## DATA PROVIDED
=-=-=-=-=

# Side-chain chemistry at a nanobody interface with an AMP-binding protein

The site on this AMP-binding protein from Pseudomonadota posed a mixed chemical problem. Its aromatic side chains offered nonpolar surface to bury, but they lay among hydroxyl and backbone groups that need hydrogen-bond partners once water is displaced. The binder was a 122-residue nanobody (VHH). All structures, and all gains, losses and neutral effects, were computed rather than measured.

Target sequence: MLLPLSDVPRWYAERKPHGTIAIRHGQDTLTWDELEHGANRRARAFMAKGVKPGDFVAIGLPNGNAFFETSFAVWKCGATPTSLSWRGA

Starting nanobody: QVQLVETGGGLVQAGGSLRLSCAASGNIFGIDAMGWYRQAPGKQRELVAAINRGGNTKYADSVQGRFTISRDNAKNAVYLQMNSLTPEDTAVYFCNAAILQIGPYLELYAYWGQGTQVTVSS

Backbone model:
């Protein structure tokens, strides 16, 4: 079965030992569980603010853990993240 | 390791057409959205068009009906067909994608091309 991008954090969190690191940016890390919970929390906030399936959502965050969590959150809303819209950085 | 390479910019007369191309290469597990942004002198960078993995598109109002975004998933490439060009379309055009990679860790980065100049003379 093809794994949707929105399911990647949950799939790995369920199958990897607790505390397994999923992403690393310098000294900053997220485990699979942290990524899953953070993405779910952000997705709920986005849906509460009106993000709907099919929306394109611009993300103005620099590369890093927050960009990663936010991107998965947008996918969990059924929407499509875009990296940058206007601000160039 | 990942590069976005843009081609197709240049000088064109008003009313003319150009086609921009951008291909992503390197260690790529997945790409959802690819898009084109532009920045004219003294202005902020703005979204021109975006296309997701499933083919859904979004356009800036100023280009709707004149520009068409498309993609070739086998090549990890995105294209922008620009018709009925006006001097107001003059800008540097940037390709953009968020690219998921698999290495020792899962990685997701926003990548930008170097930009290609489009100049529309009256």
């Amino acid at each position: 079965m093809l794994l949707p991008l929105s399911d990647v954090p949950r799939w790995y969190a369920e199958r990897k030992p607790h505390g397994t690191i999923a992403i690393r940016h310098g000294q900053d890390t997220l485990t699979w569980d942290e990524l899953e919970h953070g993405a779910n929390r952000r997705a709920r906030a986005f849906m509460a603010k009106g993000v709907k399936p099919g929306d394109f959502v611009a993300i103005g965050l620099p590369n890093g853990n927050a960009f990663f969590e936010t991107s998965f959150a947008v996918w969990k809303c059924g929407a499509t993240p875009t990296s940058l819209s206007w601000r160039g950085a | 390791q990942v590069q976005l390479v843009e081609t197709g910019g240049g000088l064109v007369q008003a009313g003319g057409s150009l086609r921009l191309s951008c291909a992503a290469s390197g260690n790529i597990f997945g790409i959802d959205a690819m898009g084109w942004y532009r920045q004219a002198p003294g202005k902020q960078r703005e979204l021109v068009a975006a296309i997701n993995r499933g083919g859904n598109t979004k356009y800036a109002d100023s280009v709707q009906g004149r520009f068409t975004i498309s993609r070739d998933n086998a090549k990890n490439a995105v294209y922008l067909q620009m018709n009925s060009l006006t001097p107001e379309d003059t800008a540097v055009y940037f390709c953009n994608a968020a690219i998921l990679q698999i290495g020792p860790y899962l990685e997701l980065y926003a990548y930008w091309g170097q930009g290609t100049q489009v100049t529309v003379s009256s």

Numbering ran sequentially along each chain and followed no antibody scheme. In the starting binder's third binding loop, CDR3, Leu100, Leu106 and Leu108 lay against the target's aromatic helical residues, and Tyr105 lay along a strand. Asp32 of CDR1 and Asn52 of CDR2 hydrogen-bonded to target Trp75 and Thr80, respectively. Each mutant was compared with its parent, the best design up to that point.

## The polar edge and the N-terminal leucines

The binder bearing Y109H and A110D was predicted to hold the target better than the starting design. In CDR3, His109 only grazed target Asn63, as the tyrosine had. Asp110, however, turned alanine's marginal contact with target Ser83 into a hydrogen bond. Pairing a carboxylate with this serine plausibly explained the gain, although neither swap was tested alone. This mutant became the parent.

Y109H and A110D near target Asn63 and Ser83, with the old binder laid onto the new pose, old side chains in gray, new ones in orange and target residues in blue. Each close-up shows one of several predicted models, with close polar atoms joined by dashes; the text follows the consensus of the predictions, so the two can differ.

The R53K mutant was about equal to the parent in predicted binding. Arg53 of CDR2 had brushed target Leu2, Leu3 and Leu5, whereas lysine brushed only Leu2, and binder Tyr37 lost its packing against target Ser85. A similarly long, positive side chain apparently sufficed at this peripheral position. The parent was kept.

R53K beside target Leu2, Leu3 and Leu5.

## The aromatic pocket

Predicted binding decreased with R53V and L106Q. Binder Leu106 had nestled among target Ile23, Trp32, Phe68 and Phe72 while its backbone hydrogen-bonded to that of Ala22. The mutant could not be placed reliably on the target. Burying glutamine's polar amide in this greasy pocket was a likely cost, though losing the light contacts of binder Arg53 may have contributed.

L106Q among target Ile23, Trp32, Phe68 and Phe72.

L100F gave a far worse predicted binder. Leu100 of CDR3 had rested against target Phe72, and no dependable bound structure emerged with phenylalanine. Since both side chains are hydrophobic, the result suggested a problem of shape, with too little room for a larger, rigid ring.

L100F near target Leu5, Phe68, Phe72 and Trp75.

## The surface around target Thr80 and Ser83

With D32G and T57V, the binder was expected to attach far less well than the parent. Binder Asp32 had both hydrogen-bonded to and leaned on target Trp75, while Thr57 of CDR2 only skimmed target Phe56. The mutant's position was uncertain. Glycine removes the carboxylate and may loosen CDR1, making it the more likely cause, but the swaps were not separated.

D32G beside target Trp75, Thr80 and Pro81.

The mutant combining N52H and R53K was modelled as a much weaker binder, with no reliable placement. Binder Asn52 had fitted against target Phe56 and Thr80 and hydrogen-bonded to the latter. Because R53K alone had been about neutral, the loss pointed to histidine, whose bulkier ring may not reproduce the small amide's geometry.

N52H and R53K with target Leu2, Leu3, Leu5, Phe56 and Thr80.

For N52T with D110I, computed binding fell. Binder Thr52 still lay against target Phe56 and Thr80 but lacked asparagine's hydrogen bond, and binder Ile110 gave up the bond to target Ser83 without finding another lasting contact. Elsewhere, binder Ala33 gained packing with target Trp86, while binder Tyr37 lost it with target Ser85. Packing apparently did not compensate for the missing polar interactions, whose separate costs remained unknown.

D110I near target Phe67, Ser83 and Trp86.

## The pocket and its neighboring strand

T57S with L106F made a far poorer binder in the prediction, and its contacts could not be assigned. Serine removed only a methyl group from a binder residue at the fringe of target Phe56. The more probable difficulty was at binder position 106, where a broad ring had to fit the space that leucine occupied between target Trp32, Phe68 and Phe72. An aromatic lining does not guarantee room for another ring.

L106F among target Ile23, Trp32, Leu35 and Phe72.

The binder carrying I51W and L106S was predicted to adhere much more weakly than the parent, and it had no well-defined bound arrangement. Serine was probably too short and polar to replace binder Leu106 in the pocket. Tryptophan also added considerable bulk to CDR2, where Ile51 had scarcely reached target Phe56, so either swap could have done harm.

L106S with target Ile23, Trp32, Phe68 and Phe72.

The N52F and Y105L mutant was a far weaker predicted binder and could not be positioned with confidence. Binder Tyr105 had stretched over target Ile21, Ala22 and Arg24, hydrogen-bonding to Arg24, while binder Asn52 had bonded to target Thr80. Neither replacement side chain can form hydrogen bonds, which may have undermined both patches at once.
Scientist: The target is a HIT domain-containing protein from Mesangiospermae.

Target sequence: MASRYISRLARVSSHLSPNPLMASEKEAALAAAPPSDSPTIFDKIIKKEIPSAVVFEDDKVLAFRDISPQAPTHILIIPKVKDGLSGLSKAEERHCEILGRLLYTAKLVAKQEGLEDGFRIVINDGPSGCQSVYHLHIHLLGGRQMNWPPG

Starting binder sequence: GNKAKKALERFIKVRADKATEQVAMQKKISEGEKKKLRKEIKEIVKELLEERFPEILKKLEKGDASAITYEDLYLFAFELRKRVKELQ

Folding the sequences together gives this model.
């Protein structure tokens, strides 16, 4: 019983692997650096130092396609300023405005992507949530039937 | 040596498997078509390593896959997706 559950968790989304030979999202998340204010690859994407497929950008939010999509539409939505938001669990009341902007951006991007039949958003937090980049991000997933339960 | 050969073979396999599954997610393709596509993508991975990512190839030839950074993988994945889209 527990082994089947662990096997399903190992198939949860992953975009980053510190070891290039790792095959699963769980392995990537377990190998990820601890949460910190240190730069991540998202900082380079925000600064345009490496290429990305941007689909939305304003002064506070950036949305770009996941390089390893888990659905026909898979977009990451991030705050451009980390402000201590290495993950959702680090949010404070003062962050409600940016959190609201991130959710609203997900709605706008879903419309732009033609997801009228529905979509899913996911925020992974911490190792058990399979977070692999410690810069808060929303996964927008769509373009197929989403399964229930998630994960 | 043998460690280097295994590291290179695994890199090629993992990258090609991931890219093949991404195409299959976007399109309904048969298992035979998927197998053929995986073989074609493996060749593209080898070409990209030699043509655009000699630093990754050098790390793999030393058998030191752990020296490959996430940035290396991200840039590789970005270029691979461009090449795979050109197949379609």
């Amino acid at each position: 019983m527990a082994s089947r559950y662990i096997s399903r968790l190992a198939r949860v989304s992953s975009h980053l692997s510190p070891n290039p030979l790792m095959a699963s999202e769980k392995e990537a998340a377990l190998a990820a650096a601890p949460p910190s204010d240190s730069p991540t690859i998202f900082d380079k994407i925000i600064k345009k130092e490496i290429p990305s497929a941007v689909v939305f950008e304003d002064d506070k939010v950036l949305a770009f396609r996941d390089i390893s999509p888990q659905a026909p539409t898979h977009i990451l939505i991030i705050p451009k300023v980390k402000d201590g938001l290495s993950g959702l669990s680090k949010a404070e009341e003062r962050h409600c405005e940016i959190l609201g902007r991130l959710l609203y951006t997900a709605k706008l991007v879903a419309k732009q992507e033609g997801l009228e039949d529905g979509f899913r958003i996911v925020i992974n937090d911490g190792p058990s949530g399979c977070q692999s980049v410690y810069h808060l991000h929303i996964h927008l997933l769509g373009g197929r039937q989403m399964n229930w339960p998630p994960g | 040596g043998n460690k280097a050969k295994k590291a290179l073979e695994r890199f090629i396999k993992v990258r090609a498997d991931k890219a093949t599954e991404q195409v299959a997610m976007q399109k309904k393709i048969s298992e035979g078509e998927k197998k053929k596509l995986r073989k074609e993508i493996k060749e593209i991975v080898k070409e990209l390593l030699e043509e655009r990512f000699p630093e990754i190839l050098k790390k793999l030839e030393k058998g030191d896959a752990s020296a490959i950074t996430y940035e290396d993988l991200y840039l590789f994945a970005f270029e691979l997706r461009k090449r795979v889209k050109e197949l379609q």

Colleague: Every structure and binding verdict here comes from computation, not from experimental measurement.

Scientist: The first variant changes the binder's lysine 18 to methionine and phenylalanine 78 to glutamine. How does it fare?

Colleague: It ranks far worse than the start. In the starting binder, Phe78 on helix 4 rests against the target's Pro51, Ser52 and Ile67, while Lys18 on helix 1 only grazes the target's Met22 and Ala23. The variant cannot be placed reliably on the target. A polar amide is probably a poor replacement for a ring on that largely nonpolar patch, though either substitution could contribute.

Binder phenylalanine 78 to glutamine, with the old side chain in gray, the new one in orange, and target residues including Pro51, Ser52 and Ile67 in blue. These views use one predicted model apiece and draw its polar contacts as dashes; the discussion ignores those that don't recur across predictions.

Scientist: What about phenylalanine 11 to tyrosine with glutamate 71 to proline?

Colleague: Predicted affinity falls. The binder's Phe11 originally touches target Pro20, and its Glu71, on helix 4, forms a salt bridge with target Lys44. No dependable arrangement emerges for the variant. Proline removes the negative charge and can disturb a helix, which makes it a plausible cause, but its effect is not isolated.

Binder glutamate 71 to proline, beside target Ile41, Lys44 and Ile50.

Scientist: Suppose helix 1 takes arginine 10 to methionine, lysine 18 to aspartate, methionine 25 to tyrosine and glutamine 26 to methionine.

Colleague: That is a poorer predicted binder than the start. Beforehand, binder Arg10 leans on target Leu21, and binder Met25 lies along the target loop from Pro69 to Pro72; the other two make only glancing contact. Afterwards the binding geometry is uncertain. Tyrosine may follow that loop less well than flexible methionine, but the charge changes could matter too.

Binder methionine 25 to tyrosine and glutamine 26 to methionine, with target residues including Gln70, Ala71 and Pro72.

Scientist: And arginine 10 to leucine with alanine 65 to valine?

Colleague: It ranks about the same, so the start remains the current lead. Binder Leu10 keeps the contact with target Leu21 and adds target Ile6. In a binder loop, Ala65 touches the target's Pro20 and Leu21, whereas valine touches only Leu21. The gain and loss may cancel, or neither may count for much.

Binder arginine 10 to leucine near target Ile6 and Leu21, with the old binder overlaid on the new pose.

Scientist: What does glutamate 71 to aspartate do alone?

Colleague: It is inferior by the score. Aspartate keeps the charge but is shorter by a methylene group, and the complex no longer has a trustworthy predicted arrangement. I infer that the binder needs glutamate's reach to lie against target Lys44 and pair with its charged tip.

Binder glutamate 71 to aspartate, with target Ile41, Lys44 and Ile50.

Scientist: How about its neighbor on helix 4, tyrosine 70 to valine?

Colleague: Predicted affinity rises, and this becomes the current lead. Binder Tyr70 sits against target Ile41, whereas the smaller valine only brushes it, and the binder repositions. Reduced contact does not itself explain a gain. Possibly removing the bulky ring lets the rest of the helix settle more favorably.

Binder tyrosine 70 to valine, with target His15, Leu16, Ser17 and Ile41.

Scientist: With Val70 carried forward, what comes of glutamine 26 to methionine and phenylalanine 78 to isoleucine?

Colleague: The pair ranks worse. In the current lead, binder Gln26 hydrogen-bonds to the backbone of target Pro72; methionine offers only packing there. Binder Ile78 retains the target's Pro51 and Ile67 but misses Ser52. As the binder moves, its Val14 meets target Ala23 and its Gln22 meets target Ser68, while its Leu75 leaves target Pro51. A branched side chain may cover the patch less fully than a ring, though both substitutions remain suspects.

=-=-=-=-=

## EXERCISE GOAL
Copy the material above word for word, taking the first line, the line containing "The site on", and every line between them, and nothing else.

## TASK RESULT
# Side-chain chemistry at a nanobody interface with an AMP-binding protein

The site on this AMP-binding protein from Pseudomonadota posed a mixed chemical problem. Its aromatic side chains offered nonpolar surface to bury, but they lay among hydroxyl and backbone groups that need hydrogen-bond partners once water is displaced. The binder was a 122-residue nanobody (VHH). All structures, and all gains, losses and neutral effects, were computed rather than measured.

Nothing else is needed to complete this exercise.